Recovering from CTRL+S in Putty

Every once in awhile, I'll press CTRL+S by accident while I'm inside a terminal window. For the longest time, this simple accidental keystroke meant I had reconnect to my Linux server, kill whatever program I was running, and then start it again. Eventually I got sick of this happening and decided to do what I should have done in the first place: Google It.

Apparently CTRL+S actually does XOFF, which means the terminal will accept key strokes but won't show the output of anything. It will appear as if your terminal is dead when it's really just waiting to be turned back on. The fix? Simply press CTRL+Q to turn flow-control on (XON). If you pressed a whole bunch of keys before pressing CTRL+Q, you'll see the output from those keystrokes.

In the Windows world, CTRL+S is used as the Save command. Over the years, I've developed the habit of pressing CTRL+S every few minutes while working on a document, simply because I've had too much work lost from stupid errors. Thankfully, this habit will no longer get in my way of working in the Linux world.

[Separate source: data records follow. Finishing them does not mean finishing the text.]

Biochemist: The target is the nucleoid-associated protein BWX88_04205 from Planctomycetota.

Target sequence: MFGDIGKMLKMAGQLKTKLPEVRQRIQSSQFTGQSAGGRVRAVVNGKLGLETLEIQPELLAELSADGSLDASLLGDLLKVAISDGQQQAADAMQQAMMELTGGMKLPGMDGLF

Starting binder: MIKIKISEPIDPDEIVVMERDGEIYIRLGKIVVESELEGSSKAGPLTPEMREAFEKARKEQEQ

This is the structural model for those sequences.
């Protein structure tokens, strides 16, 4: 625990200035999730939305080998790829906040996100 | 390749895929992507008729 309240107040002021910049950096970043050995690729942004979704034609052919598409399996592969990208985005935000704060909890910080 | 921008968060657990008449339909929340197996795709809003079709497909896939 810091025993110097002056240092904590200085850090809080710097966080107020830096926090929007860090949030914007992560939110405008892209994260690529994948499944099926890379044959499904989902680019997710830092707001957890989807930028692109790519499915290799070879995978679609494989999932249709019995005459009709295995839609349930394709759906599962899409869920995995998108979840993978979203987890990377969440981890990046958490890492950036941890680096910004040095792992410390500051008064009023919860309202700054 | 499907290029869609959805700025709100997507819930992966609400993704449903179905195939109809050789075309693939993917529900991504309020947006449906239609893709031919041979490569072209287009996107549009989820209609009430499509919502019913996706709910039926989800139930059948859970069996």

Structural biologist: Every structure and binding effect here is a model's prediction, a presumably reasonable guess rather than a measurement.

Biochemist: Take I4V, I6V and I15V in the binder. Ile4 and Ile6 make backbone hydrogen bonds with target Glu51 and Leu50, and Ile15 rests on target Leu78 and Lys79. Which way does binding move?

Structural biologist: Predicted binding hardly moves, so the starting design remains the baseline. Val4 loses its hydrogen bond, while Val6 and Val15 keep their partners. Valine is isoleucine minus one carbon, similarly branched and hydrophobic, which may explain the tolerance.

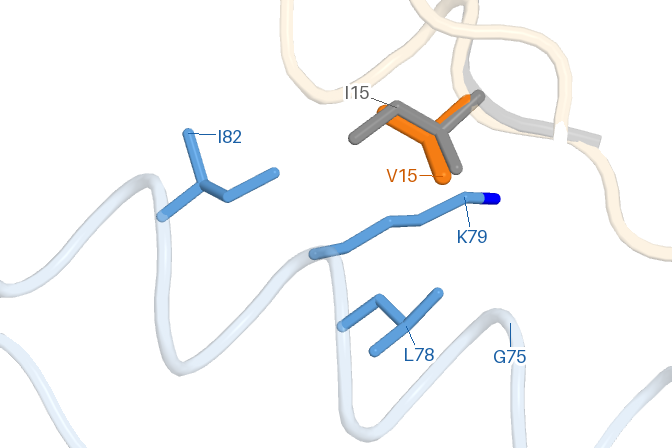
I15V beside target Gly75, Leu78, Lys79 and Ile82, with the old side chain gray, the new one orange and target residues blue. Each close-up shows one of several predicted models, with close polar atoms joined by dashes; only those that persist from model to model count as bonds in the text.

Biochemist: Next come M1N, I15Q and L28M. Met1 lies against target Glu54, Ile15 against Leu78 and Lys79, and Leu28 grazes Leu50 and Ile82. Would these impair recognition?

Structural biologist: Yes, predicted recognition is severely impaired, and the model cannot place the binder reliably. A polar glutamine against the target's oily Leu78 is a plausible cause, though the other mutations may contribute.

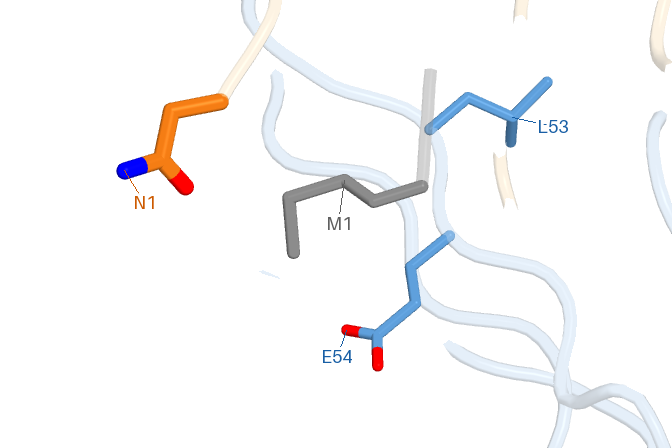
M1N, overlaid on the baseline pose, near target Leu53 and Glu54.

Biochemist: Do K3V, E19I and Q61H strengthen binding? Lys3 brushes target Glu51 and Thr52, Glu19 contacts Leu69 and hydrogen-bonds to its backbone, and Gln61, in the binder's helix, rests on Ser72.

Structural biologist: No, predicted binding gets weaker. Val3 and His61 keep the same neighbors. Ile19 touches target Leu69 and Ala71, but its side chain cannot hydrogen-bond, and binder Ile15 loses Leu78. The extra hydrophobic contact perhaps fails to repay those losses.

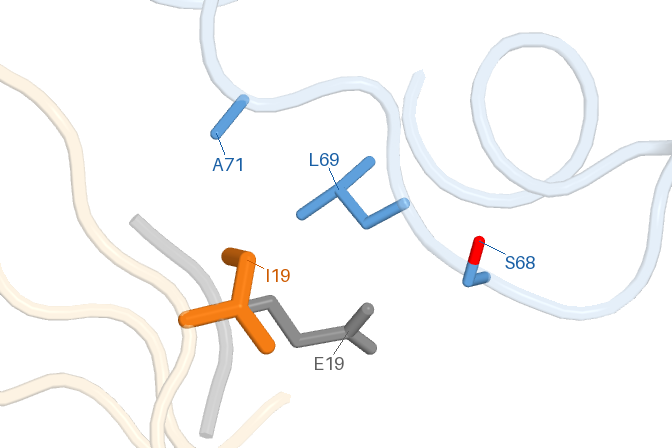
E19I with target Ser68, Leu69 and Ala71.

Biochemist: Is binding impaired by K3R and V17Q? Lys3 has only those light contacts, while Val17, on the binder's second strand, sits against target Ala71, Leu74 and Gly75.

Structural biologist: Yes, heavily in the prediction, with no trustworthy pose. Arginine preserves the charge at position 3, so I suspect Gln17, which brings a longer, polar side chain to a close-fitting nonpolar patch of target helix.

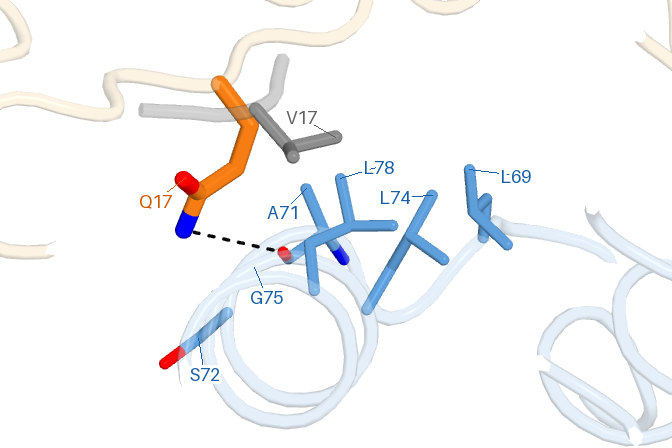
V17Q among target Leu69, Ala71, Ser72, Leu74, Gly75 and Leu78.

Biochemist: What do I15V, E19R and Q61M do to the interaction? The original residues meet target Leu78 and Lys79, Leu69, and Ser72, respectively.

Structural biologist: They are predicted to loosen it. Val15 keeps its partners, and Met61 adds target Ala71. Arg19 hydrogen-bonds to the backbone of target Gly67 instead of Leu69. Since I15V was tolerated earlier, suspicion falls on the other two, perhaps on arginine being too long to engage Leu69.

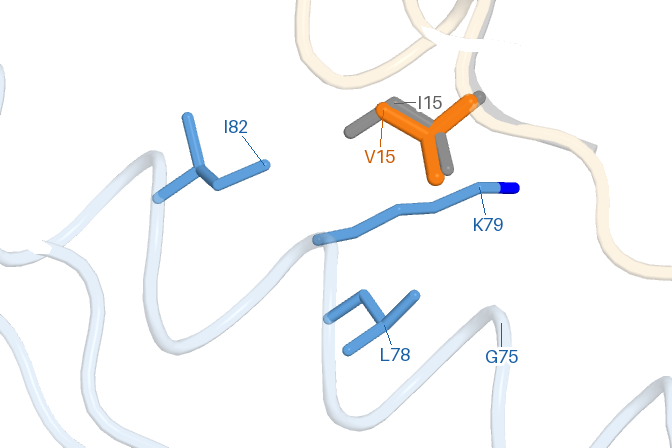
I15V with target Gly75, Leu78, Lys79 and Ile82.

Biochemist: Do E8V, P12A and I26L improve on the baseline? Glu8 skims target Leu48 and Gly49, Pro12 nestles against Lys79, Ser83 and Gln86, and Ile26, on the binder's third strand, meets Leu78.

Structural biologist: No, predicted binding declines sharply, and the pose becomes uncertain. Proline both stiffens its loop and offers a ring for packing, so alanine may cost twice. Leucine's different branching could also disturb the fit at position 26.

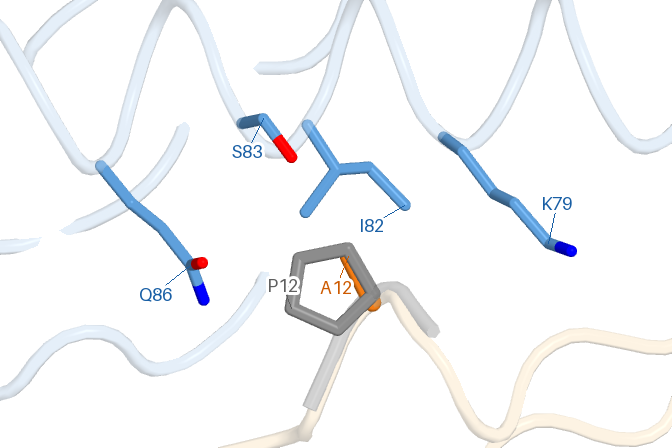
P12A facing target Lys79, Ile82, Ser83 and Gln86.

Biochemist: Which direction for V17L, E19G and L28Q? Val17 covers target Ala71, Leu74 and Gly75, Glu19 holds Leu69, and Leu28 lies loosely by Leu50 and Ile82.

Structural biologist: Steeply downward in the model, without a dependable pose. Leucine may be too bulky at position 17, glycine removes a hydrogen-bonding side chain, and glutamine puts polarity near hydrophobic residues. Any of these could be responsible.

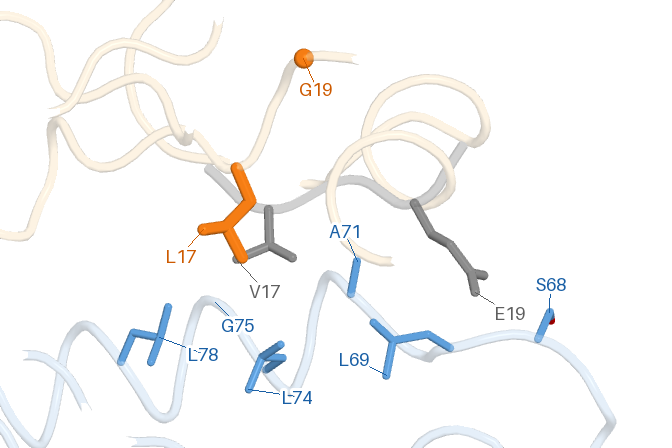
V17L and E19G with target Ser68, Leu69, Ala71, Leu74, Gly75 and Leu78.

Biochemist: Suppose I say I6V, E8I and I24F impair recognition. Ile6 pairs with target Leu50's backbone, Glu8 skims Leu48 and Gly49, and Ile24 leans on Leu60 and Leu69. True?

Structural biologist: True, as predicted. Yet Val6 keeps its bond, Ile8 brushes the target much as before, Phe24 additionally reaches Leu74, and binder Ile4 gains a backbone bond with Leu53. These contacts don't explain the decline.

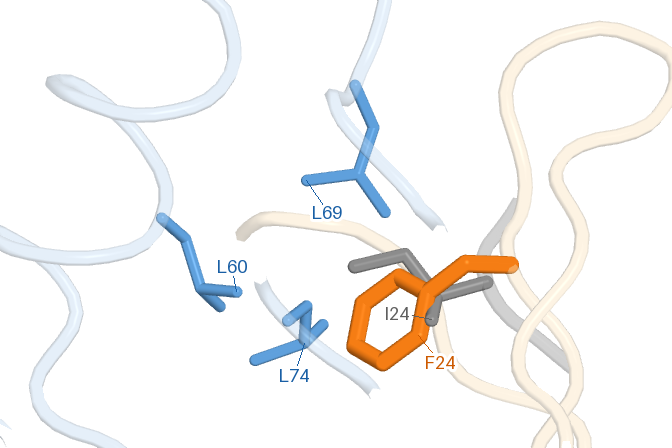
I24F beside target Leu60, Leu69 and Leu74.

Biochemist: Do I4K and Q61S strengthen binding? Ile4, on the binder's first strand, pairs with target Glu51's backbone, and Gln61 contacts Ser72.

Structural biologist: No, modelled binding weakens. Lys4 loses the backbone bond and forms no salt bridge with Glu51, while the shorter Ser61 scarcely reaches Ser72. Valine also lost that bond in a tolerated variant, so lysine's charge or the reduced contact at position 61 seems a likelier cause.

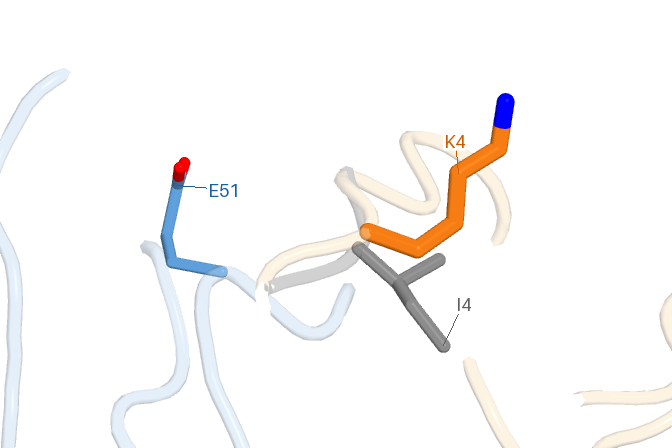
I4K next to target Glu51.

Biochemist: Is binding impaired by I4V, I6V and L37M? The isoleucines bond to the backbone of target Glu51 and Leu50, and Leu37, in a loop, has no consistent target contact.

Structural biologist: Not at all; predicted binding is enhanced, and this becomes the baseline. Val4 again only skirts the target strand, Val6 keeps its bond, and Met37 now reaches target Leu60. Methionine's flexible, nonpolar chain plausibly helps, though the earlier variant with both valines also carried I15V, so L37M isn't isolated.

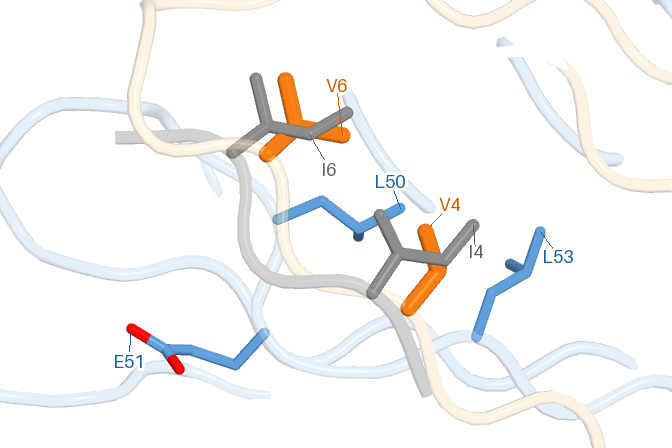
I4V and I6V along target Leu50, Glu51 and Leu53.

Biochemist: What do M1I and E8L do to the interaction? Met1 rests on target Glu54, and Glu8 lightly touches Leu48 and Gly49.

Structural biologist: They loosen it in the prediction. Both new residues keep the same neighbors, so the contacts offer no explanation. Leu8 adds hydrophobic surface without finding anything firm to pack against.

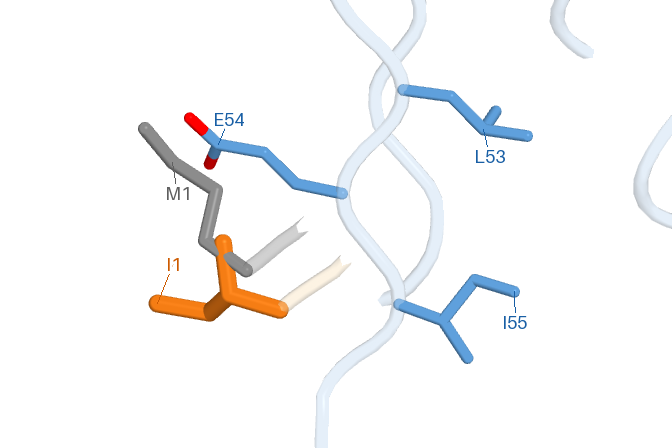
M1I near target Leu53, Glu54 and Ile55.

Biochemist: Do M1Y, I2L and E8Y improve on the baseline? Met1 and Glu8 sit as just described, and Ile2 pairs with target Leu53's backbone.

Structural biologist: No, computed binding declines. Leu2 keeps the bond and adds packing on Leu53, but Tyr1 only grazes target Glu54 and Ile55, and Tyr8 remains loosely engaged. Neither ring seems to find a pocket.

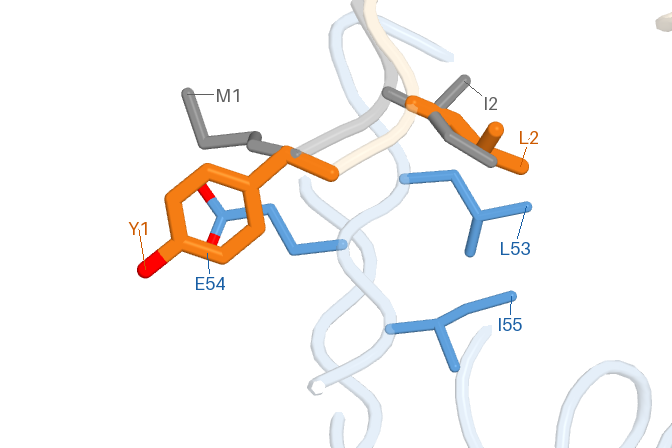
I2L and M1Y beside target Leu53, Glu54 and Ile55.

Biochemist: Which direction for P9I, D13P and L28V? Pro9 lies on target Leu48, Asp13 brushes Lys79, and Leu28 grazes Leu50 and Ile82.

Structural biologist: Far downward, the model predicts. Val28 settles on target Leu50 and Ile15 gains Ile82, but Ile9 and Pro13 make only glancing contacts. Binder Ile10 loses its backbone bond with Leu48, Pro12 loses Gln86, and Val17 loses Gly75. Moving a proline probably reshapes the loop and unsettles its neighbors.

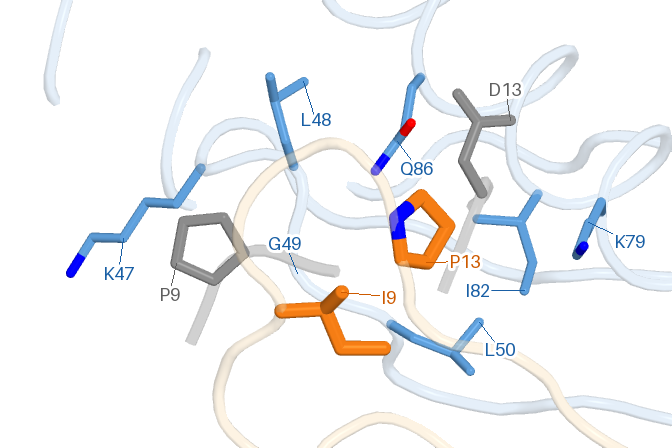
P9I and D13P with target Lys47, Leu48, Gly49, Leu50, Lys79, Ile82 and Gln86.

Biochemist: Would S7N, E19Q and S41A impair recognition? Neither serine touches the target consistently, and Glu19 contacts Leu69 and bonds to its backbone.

Update: A commenter suggested a way to disable CTRL+S from sending XOFF altogether:

add this to your .bashrc (man stty for more options):
stty ixany
stty ixoff -ixon

Update: A commenter provided a tip for making CTRL+S actually save the file in Putty'd VIM.

Putty Tray

I've switched from using the basic Putty to using a customized version called Putty Tray. Why? Because Putty Tray allows me to click on URLs! This is extremely useful while using naim, the console based Linux messaging client I use in conjunction with Bitlbee (I use Bitlbee to communicate on GoogleTalk through IRC).

Finally, no more selecting, clicking, and then pasting URLs into a new Firefox tab!